The first cause is soil liquefaction. Saturated loose soils can lose strength and stiffness in response to an applied stress such as shaking during an earthquake. The soils cannot drain pore water fast enough in a repeated compression causing the pore water pressure to be accumulated to a high pressure. This causes the soils to lose their stress and become muddy. Any objects with apparent weights of less than of those of the ground's muddy water will float up. Manholes, which are sealed hollowed objects with lower apparent weights, will be forced to push upward after a soil liquefaction. A solution to prevent manholes to be uplifted is to create drain plugs throughout a manhole wall. The plugs have screens to prevent dirts but allow water to drain through. The pressure-sensitive plugs are calibrated to hold water up to a certain pressure level which is higher than normal ground water pressure. Once the pore water pressure is increased to higher than that level due to an earthquake, the plugs will be released into the manhole and the water from the surrounding soils can be drained into the manhole, preventing soil liquefaction.

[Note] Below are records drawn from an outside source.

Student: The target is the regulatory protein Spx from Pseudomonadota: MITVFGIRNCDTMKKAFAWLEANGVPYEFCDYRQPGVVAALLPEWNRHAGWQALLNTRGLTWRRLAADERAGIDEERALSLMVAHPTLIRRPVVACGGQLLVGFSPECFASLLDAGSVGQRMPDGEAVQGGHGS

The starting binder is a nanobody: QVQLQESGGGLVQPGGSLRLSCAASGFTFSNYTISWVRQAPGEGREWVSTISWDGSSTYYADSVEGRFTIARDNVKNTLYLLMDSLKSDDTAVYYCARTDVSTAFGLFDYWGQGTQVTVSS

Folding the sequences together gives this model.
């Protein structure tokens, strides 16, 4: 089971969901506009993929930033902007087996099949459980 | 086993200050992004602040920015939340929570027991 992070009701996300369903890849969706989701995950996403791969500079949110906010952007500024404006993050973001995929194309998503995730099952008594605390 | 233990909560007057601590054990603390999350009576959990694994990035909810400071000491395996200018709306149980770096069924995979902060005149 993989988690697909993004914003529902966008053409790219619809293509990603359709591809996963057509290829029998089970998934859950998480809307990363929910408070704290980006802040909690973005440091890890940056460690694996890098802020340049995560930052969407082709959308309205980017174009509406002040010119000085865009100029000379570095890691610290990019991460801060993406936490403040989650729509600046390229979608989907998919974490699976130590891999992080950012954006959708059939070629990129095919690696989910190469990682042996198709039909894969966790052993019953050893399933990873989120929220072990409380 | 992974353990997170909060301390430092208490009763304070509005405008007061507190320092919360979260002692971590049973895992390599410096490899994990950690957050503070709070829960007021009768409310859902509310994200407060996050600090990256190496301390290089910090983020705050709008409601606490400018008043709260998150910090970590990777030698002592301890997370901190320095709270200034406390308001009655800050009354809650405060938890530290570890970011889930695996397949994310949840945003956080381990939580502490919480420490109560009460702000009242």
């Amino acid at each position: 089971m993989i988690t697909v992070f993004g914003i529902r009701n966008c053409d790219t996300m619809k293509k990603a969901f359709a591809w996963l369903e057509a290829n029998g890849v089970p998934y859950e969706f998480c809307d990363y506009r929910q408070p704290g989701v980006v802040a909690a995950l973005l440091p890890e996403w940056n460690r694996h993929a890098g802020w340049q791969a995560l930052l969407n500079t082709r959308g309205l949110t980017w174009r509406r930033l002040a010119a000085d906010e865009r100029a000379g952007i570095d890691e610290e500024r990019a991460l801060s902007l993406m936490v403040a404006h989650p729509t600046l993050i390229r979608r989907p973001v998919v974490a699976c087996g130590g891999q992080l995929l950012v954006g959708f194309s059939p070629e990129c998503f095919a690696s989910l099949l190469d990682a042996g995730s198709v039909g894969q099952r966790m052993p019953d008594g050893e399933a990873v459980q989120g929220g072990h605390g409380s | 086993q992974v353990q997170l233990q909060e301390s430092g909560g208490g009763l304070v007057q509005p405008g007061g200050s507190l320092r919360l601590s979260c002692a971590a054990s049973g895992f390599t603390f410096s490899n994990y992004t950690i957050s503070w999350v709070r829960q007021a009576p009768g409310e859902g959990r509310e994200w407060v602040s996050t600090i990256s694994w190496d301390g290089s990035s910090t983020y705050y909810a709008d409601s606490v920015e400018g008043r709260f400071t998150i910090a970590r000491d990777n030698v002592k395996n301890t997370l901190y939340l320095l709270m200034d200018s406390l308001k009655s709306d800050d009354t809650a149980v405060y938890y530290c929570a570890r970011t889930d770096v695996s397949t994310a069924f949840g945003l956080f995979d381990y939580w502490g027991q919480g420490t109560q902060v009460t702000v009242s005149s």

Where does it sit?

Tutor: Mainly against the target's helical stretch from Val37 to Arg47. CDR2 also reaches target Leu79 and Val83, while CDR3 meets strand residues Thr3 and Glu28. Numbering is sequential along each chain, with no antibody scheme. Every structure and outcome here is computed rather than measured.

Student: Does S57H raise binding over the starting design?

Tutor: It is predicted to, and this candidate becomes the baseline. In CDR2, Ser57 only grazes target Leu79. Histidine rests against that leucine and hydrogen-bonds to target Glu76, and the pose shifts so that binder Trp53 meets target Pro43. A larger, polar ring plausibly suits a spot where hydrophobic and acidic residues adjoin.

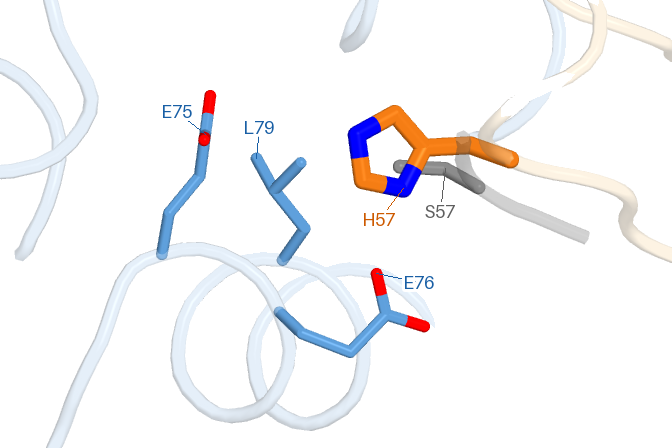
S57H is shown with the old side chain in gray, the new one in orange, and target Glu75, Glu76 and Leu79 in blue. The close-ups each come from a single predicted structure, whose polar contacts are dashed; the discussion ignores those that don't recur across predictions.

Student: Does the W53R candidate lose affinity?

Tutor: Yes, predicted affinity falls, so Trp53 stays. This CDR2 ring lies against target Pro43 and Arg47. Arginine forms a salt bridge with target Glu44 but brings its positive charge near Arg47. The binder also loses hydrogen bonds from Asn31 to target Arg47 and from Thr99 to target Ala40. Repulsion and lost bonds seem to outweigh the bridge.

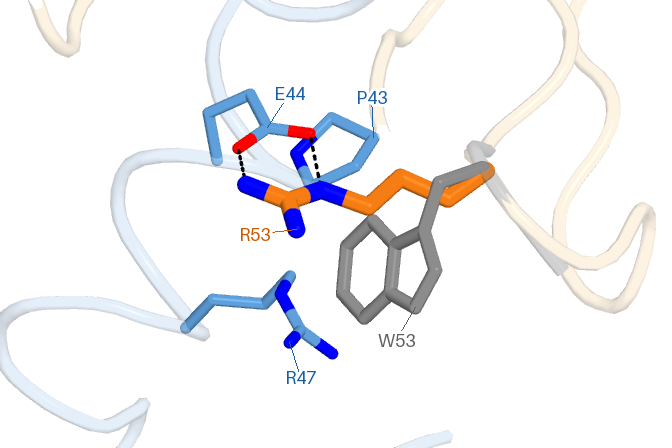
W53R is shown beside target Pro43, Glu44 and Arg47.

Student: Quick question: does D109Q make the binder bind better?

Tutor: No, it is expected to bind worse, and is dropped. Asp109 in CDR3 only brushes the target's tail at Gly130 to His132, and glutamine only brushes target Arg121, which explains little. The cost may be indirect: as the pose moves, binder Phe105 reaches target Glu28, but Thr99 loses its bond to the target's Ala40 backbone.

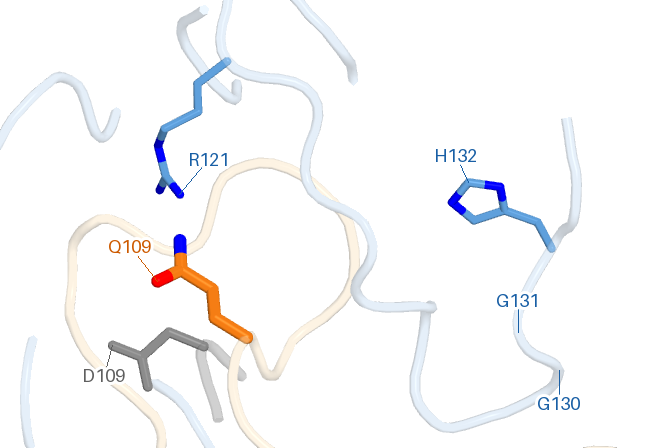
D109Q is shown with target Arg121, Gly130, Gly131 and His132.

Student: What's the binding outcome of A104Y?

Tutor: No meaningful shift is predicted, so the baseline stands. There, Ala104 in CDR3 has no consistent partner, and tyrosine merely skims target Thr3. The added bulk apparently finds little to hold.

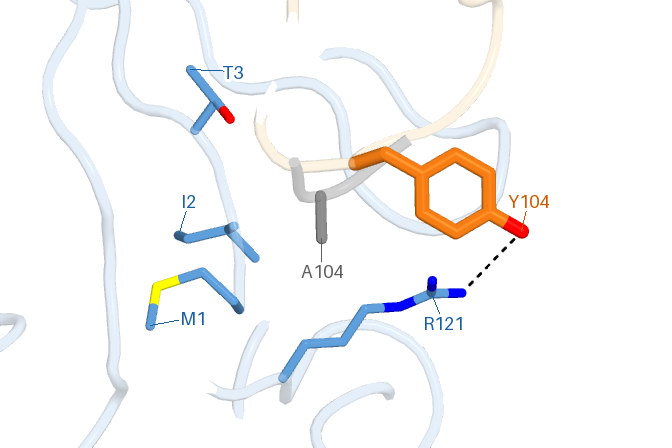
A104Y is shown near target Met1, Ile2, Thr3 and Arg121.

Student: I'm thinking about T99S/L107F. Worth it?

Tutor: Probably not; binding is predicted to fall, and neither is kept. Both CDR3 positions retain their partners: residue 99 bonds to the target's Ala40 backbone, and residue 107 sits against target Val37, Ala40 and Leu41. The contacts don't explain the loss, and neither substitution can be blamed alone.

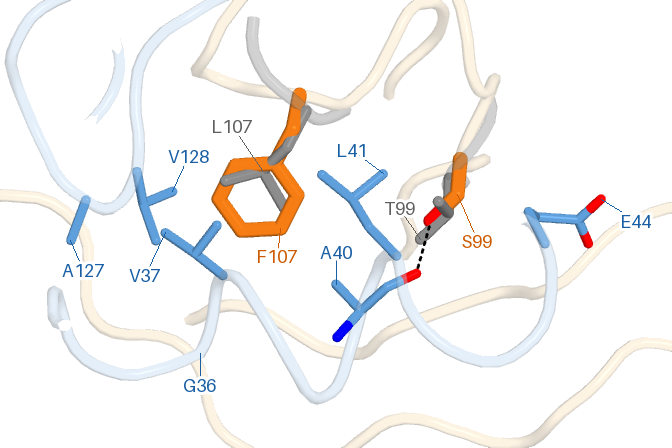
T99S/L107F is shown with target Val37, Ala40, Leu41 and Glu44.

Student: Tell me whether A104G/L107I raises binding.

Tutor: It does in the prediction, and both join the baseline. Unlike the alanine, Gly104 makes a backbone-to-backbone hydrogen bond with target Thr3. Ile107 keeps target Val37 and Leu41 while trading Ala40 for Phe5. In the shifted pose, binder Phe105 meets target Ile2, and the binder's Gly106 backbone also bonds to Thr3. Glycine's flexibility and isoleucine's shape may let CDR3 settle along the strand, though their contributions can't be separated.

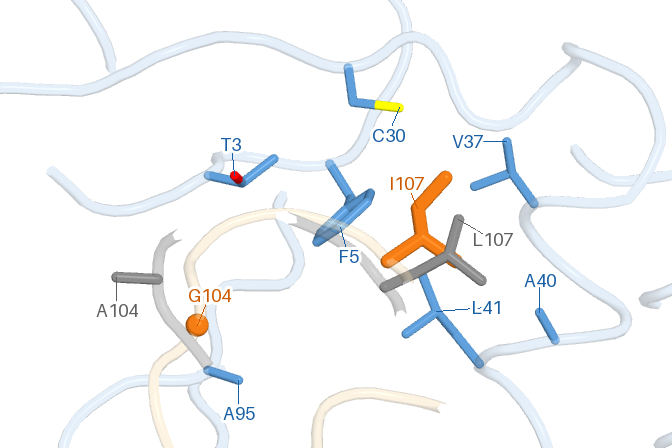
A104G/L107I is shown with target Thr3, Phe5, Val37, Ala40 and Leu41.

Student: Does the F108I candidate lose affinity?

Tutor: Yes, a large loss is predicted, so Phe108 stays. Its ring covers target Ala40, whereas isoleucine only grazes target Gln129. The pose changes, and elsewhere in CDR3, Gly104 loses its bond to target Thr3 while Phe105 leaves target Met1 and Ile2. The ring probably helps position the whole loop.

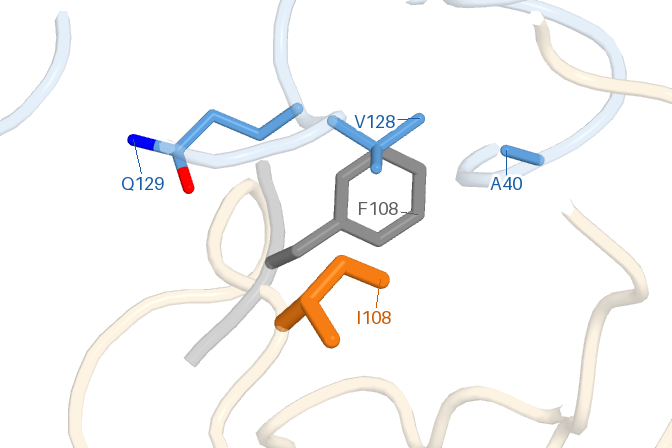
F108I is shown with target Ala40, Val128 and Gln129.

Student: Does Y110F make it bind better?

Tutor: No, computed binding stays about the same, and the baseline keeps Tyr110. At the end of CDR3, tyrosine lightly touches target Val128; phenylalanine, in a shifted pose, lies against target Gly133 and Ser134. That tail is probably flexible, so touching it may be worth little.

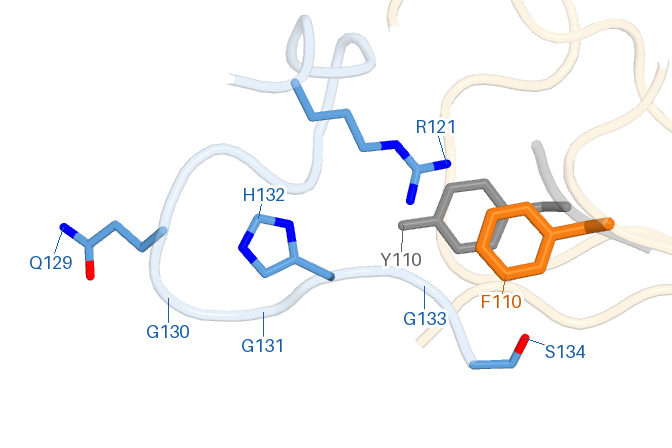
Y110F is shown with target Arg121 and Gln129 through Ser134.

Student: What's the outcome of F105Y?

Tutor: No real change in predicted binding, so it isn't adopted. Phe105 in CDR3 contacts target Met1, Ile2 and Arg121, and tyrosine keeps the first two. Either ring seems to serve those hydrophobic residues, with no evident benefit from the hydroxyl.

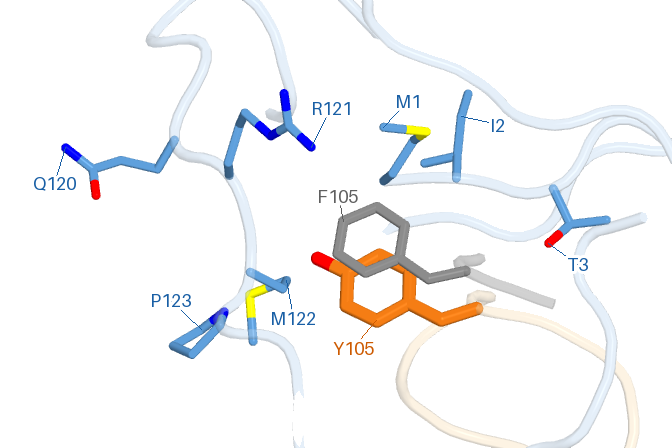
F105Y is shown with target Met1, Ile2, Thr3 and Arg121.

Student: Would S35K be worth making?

The second cause is broken seals at the manhole joints due shifting of the ground causing an inflow of the sediments surrounding the manholes to enter through the joints. This results in sunken roads and the sediments fill up manholes and sewers. This is not an uplift of a manhole but rather a subsidence of an area next to a manhole. A solution to this to have a flexible and watertight sheet attached over each joint on the inside wall of the manhole. When the ground is shifted, the sheets can still provide sealed barriers at the shifted joints, preventing inflow of the sediments.